-------- Input data

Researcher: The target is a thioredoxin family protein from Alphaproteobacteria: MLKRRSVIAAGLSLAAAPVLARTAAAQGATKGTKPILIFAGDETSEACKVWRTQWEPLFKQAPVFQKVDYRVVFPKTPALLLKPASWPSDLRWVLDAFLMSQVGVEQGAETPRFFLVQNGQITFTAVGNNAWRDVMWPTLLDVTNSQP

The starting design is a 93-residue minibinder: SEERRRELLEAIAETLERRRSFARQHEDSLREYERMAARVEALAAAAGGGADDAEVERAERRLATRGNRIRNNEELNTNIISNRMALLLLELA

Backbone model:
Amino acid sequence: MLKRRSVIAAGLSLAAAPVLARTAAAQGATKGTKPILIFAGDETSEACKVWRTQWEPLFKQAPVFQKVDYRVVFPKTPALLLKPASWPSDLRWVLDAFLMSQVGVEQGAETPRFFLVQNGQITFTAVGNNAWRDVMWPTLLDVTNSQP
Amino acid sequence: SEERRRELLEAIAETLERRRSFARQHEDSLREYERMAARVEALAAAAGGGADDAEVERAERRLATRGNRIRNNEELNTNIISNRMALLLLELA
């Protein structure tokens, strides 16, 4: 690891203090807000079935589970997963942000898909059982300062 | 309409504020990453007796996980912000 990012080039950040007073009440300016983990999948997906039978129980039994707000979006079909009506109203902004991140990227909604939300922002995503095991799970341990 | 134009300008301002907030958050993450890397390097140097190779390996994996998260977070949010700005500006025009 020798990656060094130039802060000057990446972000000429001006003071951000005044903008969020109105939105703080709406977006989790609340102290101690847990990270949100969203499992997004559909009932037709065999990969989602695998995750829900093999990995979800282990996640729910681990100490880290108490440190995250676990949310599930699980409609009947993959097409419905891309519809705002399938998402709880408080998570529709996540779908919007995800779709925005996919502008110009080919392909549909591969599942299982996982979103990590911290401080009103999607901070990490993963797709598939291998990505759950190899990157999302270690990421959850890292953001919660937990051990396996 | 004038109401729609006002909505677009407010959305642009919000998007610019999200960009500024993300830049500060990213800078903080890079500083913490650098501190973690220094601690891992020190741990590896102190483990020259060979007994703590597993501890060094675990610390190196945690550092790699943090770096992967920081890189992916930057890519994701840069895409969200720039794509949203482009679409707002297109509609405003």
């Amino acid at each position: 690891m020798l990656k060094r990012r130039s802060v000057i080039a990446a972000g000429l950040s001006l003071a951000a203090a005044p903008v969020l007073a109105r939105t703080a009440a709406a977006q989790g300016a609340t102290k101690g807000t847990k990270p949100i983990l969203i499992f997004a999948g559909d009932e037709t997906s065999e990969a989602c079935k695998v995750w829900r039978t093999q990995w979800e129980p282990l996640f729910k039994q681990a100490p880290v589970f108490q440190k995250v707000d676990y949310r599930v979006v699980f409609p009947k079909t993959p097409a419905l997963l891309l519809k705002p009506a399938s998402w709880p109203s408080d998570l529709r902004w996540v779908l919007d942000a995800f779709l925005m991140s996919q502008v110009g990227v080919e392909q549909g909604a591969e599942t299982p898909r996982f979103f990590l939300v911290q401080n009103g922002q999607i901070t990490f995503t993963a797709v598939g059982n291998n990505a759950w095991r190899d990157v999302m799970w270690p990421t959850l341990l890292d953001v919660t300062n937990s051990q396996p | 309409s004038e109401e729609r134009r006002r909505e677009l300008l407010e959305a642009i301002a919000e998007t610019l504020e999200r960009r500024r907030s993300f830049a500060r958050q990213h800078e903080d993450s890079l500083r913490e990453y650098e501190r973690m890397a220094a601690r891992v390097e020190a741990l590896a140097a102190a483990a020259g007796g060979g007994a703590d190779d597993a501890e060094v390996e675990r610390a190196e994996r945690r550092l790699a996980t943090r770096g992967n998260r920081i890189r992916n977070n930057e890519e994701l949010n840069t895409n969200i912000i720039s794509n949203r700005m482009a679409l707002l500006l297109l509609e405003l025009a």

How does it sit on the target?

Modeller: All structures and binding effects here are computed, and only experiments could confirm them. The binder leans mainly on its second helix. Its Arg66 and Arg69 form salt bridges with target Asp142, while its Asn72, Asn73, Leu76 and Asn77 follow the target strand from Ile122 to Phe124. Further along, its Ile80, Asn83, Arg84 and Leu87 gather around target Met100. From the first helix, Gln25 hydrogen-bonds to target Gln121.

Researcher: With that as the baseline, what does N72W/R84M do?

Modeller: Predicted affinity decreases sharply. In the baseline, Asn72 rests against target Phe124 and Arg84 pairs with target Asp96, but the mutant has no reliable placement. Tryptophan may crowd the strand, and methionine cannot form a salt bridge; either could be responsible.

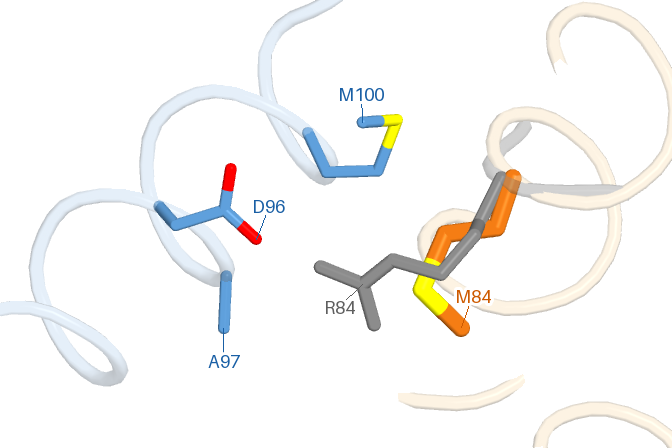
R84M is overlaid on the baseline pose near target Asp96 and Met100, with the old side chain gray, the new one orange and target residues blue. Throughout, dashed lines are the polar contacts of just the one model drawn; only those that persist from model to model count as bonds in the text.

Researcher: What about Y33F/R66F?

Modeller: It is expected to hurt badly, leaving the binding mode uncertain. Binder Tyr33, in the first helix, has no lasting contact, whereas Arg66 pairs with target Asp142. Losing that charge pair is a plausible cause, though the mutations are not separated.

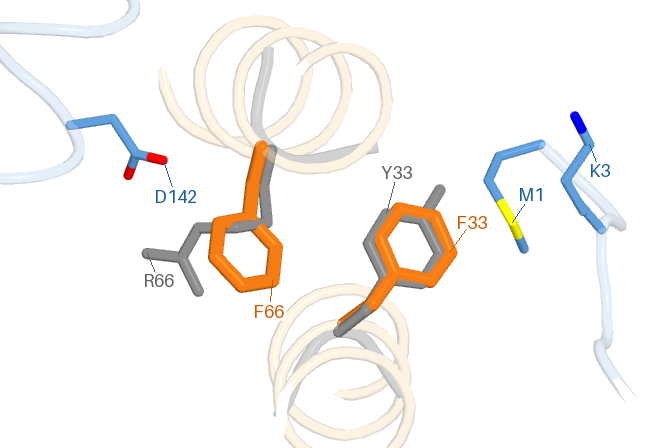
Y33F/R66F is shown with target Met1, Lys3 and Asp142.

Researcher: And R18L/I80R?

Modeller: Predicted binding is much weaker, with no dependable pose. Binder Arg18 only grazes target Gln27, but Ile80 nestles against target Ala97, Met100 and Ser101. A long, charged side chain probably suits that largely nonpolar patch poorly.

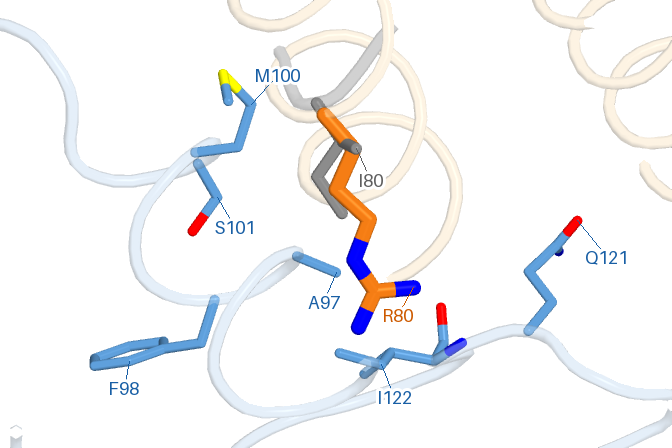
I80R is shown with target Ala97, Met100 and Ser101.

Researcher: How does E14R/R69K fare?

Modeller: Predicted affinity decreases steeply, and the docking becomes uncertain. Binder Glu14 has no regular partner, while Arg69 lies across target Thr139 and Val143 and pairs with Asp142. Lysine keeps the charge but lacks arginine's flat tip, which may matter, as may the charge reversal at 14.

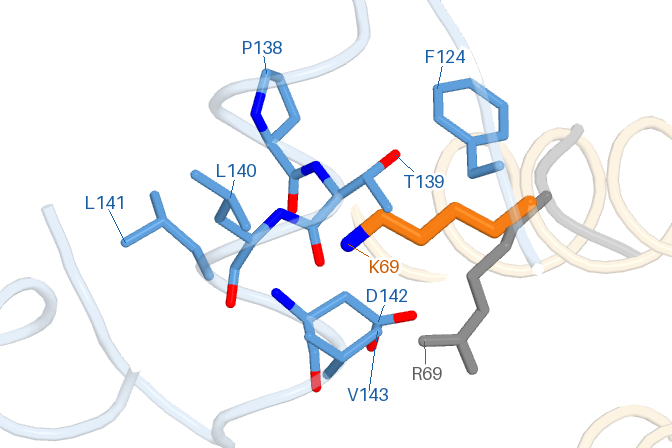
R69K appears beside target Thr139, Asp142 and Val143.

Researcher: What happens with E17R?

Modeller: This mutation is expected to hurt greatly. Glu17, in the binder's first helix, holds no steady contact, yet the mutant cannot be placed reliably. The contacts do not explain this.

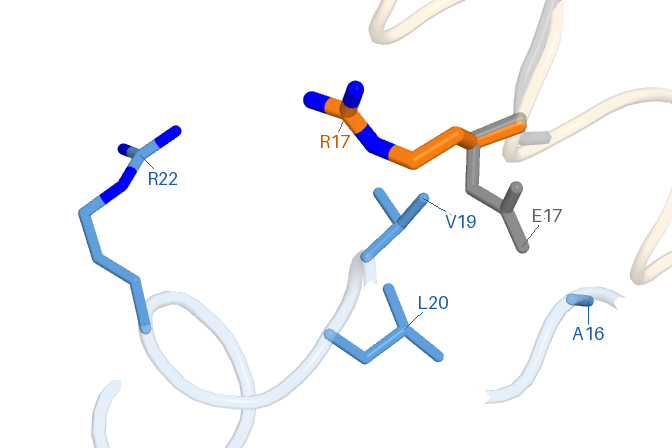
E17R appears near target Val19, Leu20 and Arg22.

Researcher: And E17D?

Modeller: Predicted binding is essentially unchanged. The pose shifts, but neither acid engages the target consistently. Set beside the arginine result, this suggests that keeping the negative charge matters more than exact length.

----------------

**Instructions for the task**: Pictures are not part of the copy; transcribe the rest of the data verbatim.

**Answer space**:
Researcher: The target is a thioredoxin family protein from Alphaproteobacteria: MLKRRSVIAAGLSLAAAPVLARTAAAQGATKGTKPILIFAGDETSEACKVWRTQWEPLFKQAPVFQKVDYRVVFPKTPALLLKPASWPSDLRWVLDAFLMSQVGVEQGAETPRFFLVQNGQITFTAVGNNAWRDVMWPTLLDVTNSQP

The starting design is a 93-residue minibinder: SEERRRELLEAIAETLERRRSFARQHEDSLREYERMAARVEALAAAAGGGADDAEVERAERRLATRGNRIRNNEELNTNIISNRMALLLLELA

Backbone model:
Amino acid sequence: MLKRRSVIAAGLSLAAAPVLARTAAAQGATKGTKPILIFAGDETSEACKVWRTQWEPLFKQAPVFQKVDYRVVFPKTPALLLKPASWPSDLRWVLDAFLMSQVGVEQGAETPRFFLVQNGQITFTAVGNNAWRDVMWPTLLDVTNSQP
Amino acid sequence: SEERRRELLEAIAETLERRRSFARQHEDSLREYERMAARVEALAAAAGGGADDAEVERAERRLATRGNRIRNNEELNTNIISNRMALLLLELA
């Protein structure tokens, strides 16, 4: 690891203090807000079935589970997963942000898909059982300062 | 309409504020990453007796996980912000 990012080039950040007073009440300016983990999948997906039978129980039994707000979006079909009506109203902004991140990227909604939300922002995503095991799970341990 | 134009300008301002907030958050993450890397390097140097190779390996994996998260977070949010700005500006025009 020798990656060094130039802060000057990446972000000429001006003071951000005044903008969020109105939105703080709406977006989790609340102290101690847990990270949100969203499992997004559909009932037709065999990969989602695998995750829900093999990995979800282990996640729910681990100490880290108490440190995250676990949310599930699980409609009947993959097409419905891309519809705002399938998402709880408080998570529709996540779908919007995800779709925005996919502008110009080919392909549909591969599942299982996982979103990590911290401080009103999607901070990490993963797709598939291998990505759950190899990157999302270690990421959850890292953001919660937990051990396996 | 004038109401729609006002909505677009407010959305642009919000998007610019999200960009500024993300830049500060990213800078903080890079500083913490650098501190973690220094601690891992020190741990590896102190483990020259060979007994703590597993501890060094675990610390190196945690550092790699943090770096992967920081890189992916930057890519994701840069895409969200720039794509949203482009679409707002297109509609405003």
């Amino acid at each position: 690891m020798l990656k060094r990012r130039s802060v000057i080039a990446a972000g000429l950040s001006l003071a951000a203090a005044p903008v969020l007073a109105r939105t703080a009440a709406a977006q989790g300016a609340t102290k101690g807000t847990k990270p949100i983990l969203i499992f997004a999948g559909d009932e037709t997906s065999e990969a989602c079935k695998v995750w829900r039978t093999q990995w979800e129980p282990l996640f729910k039994q681990a100490p880290v589970f108490q440190k995250v707000d676990y949310r599930v979006v699980f409609p009947k079909t993959p097409a419905l997963l891309l519809k705002p009506a399938s998402w709880p109203s408080d998570l529709r902004w996540v779908l919007d942000a995800f779709l925005m991140s996919q502008v110009g990227v080919e392909q549909g909604a591969e599942t299982p898909r996982f979103f990590l939300v911290q401080n009103g922002q999607i901070t990490f995503t993963a797709v598939g059982n291998n990505a759950w095991r190899d990157v999302m799970w270690p990421t959850l341990l890292d953001v919660t300062n937990s051990q396996p | 309409s004038e109401e729609r134009r006002r909505e677009l300008l407010e959305a642009i301002a919000e998007t610019l504020e999200r960009r500024r907030s993300f830049a500060r958050q990213h800078e903080d993450s890079l500083r913490e990453y650098e501190r973690m890397a220094a601690r891992v390097e020190a741990l590896a140097a102190a483990a020259g007796g060979g007994a703590d190779d597993a501890e060094v390996e675990r610390a190196e994996r945690r550092l790699a996980t943090r770096g992967n998260r920081i890189r992916n977070n930057e890519e994701l949010n840069t895409n969200i912000i720039s794509n949203r700005m482009a679409l707002l500006l297109l509609e405003l025009a």

How does it sit on the target?

Modeller: All structures and binding effects here are computed, and only experiments could confirm them. The binder leans mainly on its second helix. Its Arg66 and Arg69 form salt bridges with target Asp142, while its Asn72, Asn73, Leu76 and Asn77 follow the target strand from Ile122 to Phe124. Further along, its Ile80, Asn83, Arg84 and Leu87 gather around target Met100. From the first helix, Gln25 hydrogen-bonds to target Gln121.

Researcher: With that as the baseline, what does N72W/R84M do?

Modeller: Predicted affinity decreases sharply. In the baseline, Asn72 rests against target Phe124 and Arg84 pairs with target Asp96, but the mutant has no reliable placement. Tryptophan may crowd the strand, and methionine cannot form a salt bridge; either could be responsible.

R84M is overlaid on the baseline pose near target Asp96 and Met100, with the old side chain gray, the new one orange and target residues blue. Throughout, dashed lines are the polar contacts of just the one model drawn; only those that persist from model to model count as bonds in the text.

Researcher: What about Y33F/R66F?

Modeller: It is expected to hurt badly, leaving the binding mode uncertain. Binder Tyr33, in the first helix, has no lasting contact, whereas Arg66 pairs with target Asp142. Losing that charge pair is a plausible cause, though the mutations are not separated.

Y33F/R66F is shown with target Met1, Lys3 and Asp142.

Researcher: And R18L/I80R?

Modeller: Predicted binding is much weaker, with no dependable pose. Binder Arg18 only grazes target Gln27, but Ile80 nestles against target Ala97, Met100 and Ser101. A long, charged side chain probably suits that largely nonpolar patch poorly.

I80R is shown with target Ala97, Met100 and Ser101.

Researcher: How does E14R/R69K fare?

Modeller: Predicted affinity decreases steeply, and the docking becomes uncertain. Binder Glu14 has no regular partner, while Arg69 lies across target Thr139 and Val143 and pairs with Asp142. Lysine keeps the charge but lacks arginine's flat tip, which may matter, as may the charge reversal at 14.

R69K appears beside target Thr139, Asp142 and Val143.

Researcher: What happens with E17R?

Modeller: This mutation is expected to hurt greatly. Glu17, in the binder's first helix, holds no steady contact, yet the mutant cannot be placed reliably. The contacts do not explain this.

E17R appears near target Val19, Leu20 and Arg22.

Researcher: And E17D?

Modeller: Predicted binding is essentially unchanged. The pose shifts, but neither acid engages the target consistently. Set beside the arginine result, this suggests that keeping the negative charge matters more than exact length.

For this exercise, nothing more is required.